── EXTRACTED RECORDS ──

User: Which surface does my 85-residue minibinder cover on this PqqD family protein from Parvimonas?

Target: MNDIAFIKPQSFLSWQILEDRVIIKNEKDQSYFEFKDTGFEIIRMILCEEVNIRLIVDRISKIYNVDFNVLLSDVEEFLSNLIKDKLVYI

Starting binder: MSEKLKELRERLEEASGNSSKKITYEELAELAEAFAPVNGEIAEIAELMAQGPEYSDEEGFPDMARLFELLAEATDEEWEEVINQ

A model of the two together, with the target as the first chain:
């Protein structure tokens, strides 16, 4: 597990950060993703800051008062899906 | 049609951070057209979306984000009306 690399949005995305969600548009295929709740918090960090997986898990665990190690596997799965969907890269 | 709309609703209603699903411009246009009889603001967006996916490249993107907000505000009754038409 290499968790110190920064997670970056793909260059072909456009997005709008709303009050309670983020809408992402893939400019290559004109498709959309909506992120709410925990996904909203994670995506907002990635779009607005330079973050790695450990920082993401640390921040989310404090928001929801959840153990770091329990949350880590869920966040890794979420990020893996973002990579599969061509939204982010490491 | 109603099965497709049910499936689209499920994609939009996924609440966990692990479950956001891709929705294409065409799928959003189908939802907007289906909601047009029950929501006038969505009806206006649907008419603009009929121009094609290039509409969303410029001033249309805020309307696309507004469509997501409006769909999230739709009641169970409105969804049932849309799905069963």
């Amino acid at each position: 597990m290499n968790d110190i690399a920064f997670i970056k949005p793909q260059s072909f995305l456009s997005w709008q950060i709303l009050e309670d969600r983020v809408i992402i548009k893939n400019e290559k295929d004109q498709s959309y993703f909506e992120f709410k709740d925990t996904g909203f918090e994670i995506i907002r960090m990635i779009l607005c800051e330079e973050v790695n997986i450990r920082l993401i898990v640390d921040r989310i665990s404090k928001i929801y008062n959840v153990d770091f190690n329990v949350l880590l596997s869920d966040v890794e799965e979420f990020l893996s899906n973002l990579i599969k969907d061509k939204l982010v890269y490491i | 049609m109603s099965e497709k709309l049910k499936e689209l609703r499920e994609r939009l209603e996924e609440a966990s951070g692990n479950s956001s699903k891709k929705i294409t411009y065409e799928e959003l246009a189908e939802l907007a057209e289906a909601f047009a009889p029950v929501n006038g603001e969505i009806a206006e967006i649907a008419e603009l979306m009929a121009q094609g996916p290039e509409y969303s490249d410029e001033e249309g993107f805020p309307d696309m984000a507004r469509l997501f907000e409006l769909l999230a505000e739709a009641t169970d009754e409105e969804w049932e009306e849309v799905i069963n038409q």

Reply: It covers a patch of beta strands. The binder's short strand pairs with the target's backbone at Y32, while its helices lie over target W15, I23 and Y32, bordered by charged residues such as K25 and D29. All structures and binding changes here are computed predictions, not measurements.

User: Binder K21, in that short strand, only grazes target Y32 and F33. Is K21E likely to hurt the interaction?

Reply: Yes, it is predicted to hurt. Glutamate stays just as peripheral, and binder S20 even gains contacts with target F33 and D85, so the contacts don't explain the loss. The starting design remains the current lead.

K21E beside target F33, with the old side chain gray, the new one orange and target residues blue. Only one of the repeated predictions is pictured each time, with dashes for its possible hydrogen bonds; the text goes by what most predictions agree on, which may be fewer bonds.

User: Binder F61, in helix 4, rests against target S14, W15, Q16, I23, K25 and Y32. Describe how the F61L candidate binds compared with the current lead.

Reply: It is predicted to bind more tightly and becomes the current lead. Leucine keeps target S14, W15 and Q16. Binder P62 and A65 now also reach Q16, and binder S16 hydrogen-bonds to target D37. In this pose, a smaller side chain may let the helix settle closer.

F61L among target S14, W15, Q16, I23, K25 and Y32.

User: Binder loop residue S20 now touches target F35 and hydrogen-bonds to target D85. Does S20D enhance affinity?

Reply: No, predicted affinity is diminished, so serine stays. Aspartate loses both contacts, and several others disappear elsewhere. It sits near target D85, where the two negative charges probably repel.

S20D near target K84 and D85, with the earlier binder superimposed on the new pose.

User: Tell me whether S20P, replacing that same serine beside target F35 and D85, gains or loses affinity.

───
── EXTRACTED RECORDS ──

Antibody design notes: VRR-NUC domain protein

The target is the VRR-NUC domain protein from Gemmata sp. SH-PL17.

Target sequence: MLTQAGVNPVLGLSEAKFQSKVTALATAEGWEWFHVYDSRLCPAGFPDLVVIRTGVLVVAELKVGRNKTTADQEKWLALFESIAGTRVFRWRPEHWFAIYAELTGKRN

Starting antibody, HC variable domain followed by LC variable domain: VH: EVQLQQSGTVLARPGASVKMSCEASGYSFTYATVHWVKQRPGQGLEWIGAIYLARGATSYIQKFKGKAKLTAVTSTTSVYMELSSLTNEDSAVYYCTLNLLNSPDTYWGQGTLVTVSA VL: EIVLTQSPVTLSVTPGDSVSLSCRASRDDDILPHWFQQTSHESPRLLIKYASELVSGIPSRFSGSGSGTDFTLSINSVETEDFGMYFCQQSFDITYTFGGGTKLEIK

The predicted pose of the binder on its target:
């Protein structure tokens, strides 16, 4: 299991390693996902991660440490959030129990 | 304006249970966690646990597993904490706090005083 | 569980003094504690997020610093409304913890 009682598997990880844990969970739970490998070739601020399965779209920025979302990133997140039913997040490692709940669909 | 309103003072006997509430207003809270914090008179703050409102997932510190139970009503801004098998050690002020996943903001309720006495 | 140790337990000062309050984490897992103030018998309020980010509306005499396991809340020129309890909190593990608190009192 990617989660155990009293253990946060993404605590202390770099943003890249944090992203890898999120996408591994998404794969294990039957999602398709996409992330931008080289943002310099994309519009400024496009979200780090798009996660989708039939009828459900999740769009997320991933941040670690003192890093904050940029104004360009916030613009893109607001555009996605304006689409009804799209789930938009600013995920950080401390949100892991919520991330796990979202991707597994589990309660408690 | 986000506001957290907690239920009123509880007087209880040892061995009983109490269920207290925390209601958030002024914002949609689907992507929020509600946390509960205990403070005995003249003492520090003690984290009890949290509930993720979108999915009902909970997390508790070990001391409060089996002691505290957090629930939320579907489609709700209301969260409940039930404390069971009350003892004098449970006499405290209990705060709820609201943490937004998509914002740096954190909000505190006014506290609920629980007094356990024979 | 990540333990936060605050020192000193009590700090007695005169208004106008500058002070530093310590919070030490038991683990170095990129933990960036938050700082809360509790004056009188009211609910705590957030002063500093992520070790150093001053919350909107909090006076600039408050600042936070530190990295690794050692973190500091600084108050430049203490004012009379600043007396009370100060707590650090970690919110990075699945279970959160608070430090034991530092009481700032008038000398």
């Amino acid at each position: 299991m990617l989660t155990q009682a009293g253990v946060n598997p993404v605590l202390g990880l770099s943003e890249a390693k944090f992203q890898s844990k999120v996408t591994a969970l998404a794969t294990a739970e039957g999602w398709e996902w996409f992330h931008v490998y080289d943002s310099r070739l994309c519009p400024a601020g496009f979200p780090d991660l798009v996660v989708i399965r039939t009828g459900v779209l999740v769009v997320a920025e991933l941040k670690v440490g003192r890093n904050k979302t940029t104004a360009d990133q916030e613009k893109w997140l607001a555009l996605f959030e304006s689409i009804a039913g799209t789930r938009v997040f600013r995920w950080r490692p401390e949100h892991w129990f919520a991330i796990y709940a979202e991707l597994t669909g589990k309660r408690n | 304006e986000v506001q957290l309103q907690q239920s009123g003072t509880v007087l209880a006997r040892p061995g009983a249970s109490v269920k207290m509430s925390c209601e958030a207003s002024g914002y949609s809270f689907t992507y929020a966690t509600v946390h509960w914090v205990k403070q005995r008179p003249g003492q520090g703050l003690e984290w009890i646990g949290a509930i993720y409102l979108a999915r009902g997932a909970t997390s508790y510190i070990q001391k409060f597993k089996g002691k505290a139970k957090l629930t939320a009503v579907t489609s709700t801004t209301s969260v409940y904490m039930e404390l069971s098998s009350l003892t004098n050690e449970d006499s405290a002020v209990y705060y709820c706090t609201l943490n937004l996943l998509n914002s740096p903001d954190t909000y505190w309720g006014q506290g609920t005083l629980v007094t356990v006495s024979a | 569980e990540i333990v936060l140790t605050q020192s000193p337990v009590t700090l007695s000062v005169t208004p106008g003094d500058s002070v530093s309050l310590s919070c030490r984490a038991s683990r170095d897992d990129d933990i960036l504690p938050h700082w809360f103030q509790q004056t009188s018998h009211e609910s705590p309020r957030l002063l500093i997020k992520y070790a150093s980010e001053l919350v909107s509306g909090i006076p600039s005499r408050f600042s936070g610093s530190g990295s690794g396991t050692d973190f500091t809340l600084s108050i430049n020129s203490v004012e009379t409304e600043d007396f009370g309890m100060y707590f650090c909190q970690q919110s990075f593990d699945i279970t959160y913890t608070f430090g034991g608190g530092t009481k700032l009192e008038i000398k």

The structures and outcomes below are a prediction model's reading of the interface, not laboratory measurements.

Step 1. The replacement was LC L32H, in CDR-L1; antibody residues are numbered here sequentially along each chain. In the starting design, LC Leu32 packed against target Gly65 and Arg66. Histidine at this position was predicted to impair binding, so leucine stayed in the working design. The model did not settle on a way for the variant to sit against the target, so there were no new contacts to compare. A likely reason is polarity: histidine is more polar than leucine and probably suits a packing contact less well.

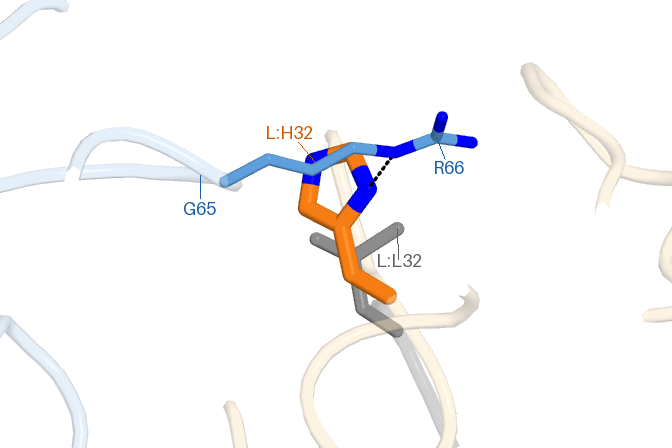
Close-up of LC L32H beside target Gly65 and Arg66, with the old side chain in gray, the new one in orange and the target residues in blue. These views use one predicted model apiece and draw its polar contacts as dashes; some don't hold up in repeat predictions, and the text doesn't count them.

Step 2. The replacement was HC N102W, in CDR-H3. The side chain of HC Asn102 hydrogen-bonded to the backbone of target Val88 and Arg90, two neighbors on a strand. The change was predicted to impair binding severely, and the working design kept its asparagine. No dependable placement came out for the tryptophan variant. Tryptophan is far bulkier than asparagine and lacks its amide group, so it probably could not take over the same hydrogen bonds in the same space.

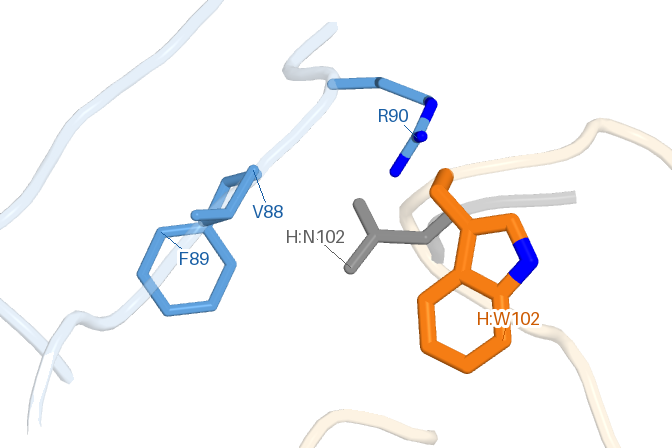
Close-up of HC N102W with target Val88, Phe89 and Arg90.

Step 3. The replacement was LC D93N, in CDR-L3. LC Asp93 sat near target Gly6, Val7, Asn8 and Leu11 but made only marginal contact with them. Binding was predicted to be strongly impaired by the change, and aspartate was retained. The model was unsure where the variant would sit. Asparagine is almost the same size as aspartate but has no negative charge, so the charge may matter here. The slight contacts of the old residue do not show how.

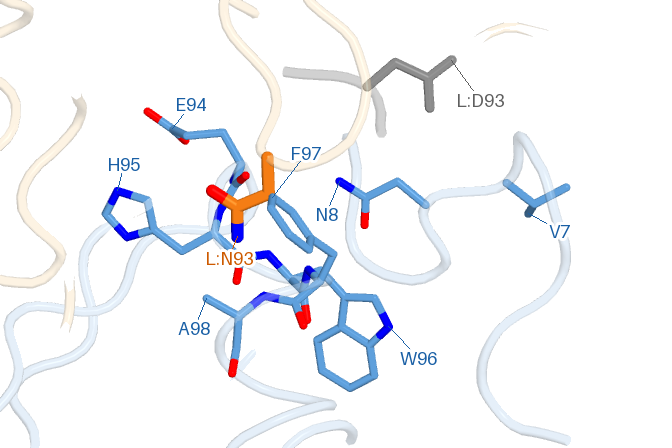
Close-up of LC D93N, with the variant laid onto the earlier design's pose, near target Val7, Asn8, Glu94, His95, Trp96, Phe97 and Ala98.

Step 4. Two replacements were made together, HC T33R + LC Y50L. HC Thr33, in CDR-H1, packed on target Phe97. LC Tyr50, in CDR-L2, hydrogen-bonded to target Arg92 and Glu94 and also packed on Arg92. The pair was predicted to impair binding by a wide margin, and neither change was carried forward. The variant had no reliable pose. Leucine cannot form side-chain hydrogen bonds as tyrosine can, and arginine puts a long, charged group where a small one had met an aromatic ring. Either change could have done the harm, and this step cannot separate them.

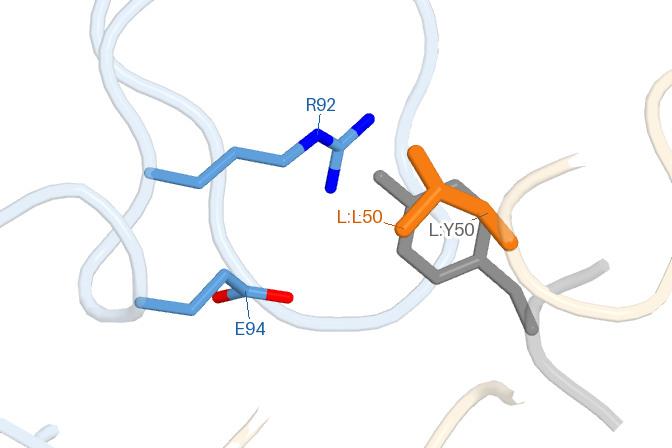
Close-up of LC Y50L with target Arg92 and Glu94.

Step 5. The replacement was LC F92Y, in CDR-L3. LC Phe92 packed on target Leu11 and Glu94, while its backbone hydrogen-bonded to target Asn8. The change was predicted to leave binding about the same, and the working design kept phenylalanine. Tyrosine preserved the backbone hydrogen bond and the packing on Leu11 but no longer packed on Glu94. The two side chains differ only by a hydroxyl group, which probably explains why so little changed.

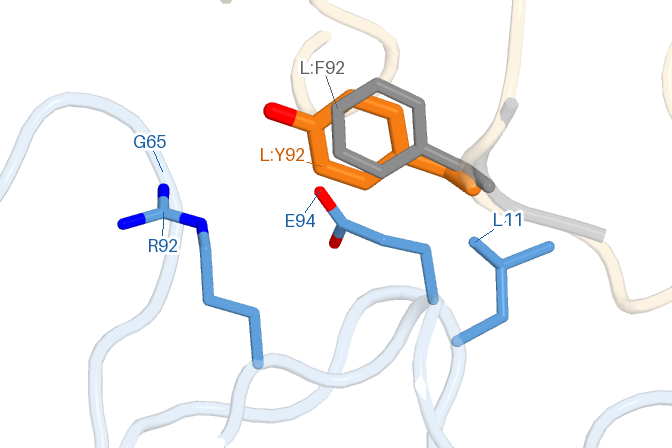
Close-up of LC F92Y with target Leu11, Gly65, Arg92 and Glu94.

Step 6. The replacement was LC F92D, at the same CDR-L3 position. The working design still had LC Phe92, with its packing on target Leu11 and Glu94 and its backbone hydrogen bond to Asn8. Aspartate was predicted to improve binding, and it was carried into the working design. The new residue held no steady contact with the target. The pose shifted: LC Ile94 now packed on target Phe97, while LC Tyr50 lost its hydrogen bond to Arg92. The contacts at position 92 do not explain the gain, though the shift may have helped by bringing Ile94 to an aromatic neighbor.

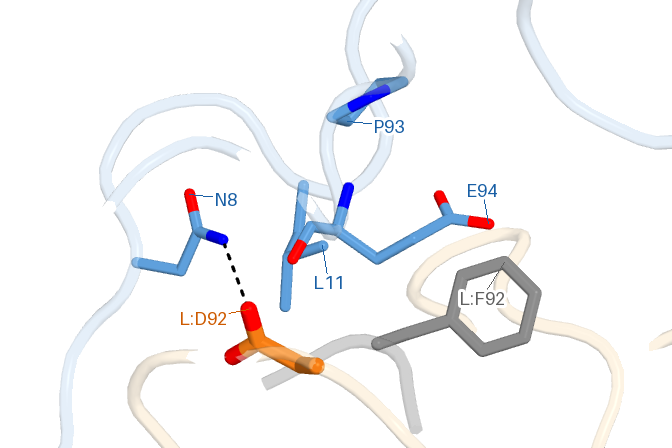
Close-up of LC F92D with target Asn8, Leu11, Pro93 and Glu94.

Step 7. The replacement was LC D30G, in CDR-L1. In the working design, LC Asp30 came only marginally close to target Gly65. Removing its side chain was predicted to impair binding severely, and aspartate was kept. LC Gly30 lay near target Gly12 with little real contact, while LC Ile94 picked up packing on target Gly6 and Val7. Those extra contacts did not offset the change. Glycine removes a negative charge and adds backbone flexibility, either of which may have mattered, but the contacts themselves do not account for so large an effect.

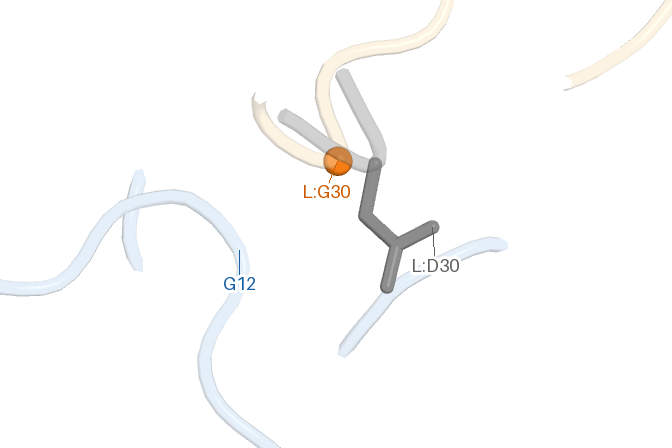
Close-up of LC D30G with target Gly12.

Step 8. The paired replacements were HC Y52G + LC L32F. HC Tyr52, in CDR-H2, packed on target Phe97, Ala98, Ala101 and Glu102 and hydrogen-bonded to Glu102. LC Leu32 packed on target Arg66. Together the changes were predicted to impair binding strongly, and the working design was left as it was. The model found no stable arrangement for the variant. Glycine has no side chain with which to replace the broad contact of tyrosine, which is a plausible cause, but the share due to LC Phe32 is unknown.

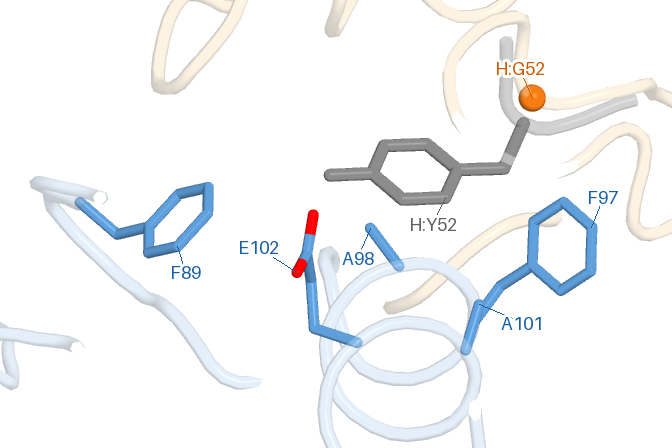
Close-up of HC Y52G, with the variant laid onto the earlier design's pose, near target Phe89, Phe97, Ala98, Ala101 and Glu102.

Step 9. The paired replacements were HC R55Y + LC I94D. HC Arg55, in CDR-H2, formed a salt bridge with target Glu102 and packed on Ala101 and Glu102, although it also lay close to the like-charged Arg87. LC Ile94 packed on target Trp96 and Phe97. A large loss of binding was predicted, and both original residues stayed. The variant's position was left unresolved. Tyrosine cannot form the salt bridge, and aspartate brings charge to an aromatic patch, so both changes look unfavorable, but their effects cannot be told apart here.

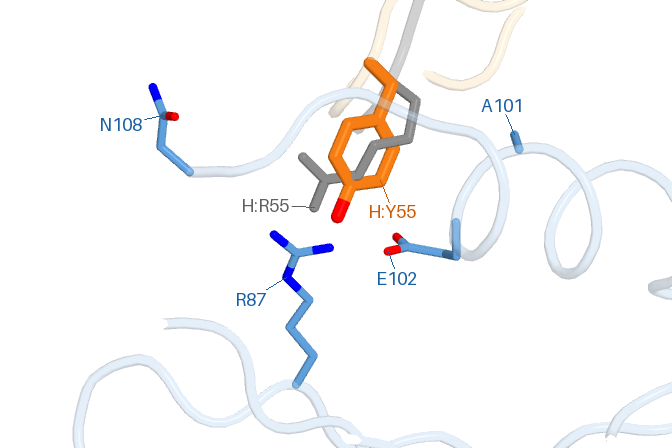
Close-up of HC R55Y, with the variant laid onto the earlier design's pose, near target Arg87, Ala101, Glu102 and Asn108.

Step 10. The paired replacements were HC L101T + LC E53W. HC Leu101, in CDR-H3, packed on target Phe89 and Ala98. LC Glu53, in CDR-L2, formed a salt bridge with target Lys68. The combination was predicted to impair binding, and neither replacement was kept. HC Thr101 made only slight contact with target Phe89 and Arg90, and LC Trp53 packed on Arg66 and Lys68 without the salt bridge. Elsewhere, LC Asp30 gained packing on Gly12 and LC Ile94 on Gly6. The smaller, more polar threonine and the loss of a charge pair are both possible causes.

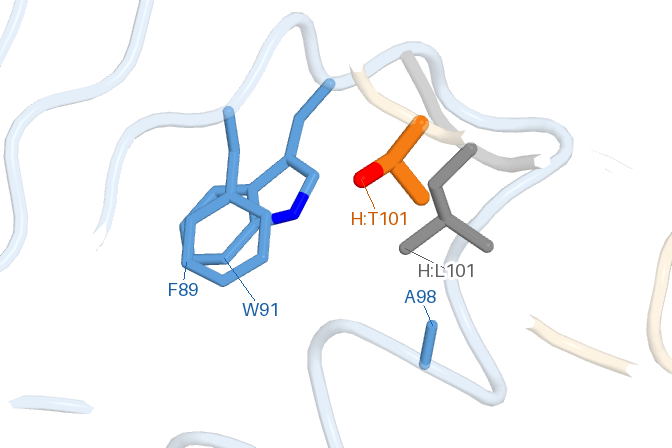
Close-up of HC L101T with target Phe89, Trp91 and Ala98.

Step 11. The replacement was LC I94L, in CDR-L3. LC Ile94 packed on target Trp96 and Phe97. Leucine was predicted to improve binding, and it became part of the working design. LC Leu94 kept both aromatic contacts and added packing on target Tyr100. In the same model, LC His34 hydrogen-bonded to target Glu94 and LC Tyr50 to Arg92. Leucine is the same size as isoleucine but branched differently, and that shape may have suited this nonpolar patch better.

───

Search term "against": return each line of the data that contains it.

**SOLVED PROBLEM**
User: Binder F61, in helix 4, rests against target S14, W15, Q16, I23, K25 and Y32. Describe how the F61L candidate binds compared with the current lead.
Step 1. The replacement was LC L32H, in CDR-L1; antibody residues are numbered here sequentially along each chain. In the starting design, LC Leu32 packed against target Gly65 and Arg66. Histidine at this position was predicted to impair binding, so leucine stayed in the working design. The model did not settle on a way for the variant to sit against the target, so there were no new contacts to compare. A likely reason is polarity: histidine is more polar than leucine and probably suits a packing contact less well.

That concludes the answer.